Während der Imam über den Koran spricht, sitzen bereits die ersten Männer auf dem Teppich - der in einzelne Felder eingeteilt ist. Damit jeder einen Platz findet, erklärt Mercan Mergen. Denn "das Freitagsgebet ist für Männer Pflicht", erläutert der zweite Vorsitzende des Islamischen Zentrums. So kann es durchaus sein, dass sich bis zu 150 Männer - junge und alte, Türken und Afghanen - in dem Rendsburger Gotteshaus versammeln. Die Frauen können auf der Empore Platz nehmen. Allerdings sind an diesem Tag keine dort.
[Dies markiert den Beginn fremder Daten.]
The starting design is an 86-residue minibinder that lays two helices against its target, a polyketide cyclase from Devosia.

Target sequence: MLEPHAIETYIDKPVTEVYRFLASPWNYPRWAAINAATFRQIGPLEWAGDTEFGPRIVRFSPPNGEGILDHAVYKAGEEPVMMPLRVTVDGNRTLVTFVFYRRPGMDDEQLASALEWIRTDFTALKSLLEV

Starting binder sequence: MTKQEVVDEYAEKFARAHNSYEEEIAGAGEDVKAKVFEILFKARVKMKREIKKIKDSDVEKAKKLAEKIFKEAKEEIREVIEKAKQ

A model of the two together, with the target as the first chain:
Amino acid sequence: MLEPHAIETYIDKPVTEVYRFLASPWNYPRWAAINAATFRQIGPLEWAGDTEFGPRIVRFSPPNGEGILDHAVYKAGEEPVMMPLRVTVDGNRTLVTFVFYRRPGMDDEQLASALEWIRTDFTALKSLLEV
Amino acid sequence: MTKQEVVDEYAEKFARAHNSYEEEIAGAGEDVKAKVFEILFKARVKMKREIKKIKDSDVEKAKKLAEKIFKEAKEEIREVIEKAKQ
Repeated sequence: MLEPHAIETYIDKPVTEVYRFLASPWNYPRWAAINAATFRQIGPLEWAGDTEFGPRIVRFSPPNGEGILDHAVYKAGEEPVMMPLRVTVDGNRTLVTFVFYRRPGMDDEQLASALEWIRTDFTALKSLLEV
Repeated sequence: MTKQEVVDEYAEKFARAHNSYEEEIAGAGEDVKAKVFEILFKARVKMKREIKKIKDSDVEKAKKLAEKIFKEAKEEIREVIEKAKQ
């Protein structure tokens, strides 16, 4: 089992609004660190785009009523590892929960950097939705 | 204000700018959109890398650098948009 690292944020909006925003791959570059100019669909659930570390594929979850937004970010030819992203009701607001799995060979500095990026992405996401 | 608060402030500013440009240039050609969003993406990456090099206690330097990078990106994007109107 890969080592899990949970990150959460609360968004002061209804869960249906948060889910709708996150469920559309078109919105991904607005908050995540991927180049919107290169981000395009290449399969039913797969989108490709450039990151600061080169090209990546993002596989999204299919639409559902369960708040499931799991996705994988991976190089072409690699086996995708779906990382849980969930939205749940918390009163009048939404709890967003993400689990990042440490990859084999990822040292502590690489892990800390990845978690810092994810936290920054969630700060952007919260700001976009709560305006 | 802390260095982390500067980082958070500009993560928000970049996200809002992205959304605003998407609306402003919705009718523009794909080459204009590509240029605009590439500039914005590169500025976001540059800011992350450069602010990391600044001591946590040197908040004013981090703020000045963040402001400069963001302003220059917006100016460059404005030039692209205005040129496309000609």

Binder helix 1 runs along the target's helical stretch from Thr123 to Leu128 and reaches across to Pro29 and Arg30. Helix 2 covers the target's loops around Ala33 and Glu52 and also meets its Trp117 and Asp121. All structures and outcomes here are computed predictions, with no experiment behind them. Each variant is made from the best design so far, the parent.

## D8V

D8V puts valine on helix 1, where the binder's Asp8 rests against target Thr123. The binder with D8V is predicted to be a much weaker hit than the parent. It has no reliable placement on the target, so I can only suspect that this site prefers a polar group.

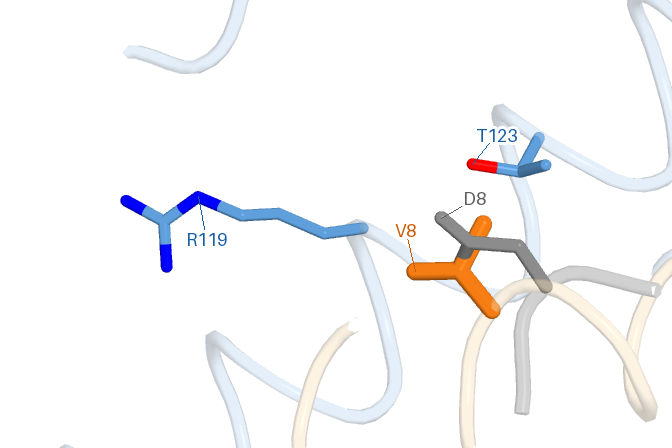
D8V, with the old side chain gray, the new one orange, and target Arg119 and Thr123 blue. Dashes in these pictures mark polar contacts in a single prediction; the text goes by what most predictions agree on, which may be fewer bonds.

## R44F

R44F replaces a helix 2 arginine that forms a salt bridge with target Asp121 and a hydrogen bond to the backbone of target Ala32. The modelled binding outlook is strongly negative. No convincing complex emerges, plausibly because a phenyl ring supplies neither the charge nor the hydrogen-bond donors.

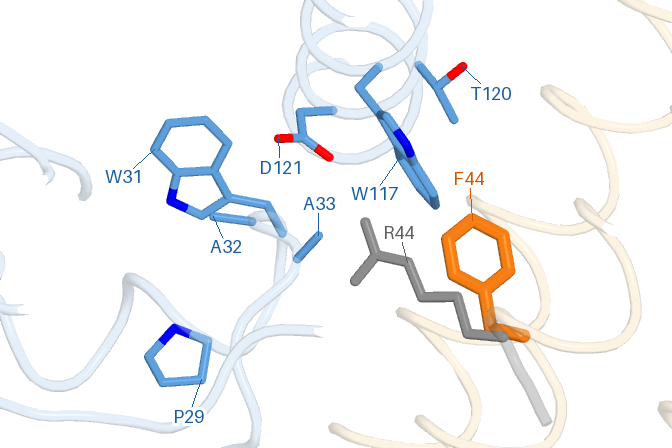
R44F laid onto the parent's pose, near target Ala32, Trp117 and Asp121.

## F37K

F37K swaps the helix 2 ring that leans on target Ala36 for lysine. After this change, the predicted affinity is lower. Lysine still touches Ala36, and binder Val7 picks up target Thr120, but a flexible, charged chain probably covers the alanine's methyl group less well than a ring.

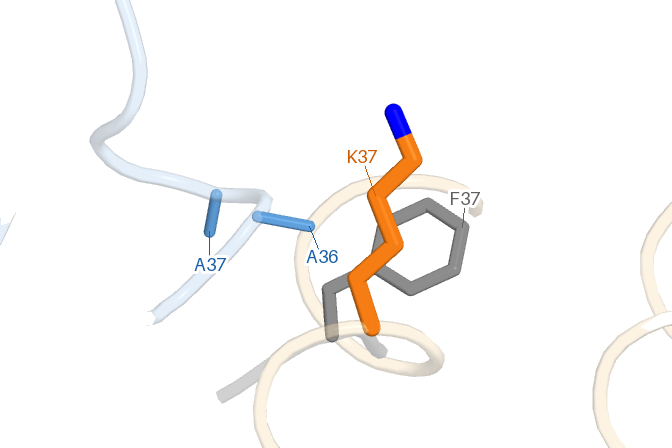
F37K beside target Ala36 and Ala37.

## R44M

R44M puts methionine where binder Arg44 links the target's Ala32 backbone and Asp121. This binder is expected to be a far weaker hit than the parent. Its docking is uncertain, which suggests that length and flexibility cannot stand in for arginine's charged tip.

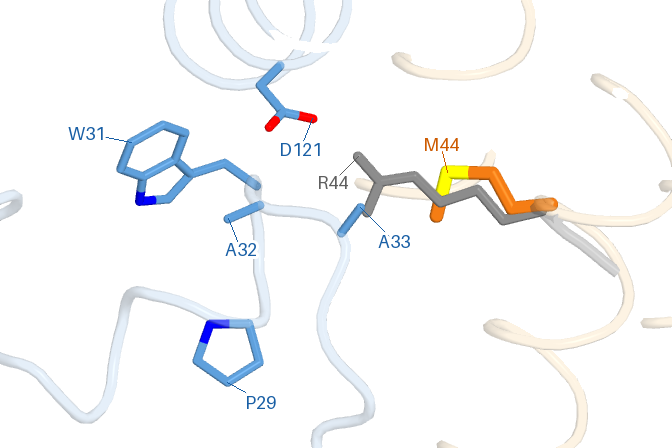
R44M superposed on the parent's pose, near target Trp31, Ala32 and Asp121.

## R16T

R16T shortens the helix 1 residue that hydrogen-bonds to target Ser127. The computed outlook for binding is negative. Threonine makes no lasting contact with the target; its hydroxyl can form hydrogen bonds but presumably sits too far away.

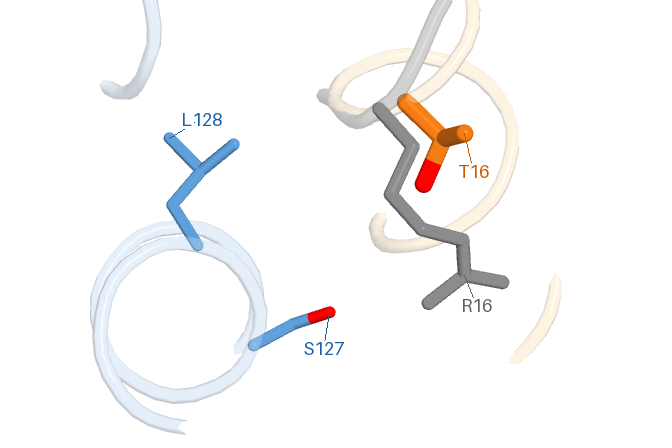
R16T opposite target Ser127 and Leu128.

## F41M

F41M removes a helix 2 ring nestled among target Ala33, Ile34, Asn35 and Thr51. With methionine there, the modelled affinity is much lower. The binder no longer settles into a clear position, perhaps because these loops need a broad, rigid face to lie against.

"Allah ist der Allergrößte", beginnt der Muezzin den Gebetsruf. Für den Laien ein typisch orientalischer Singsang. Angestimmt wird er von Gemeindemitgliedern mit einer guten Stimme. Gleichzeitig ein Lob auf Allah schließt der Ruf mit "Kommt her zum Gebet". Zwischen drei und fünf Minuten kann der Ruf dauern. In islamischen Ländern erklingt er vom Minarett. Allerdings würde der Ausrufer nicht dort oben stehen, von wo man in Rendsburg einen wunderbaren Ausblick auf die Umgebung hat. Der Ruf wird per Lautsprecher übertragen. Im Minarett der Rendsburger Moschee liegen die Kabel dafür schon bereit. Jetzt muss nur noch die Genehmigung erteilt werden.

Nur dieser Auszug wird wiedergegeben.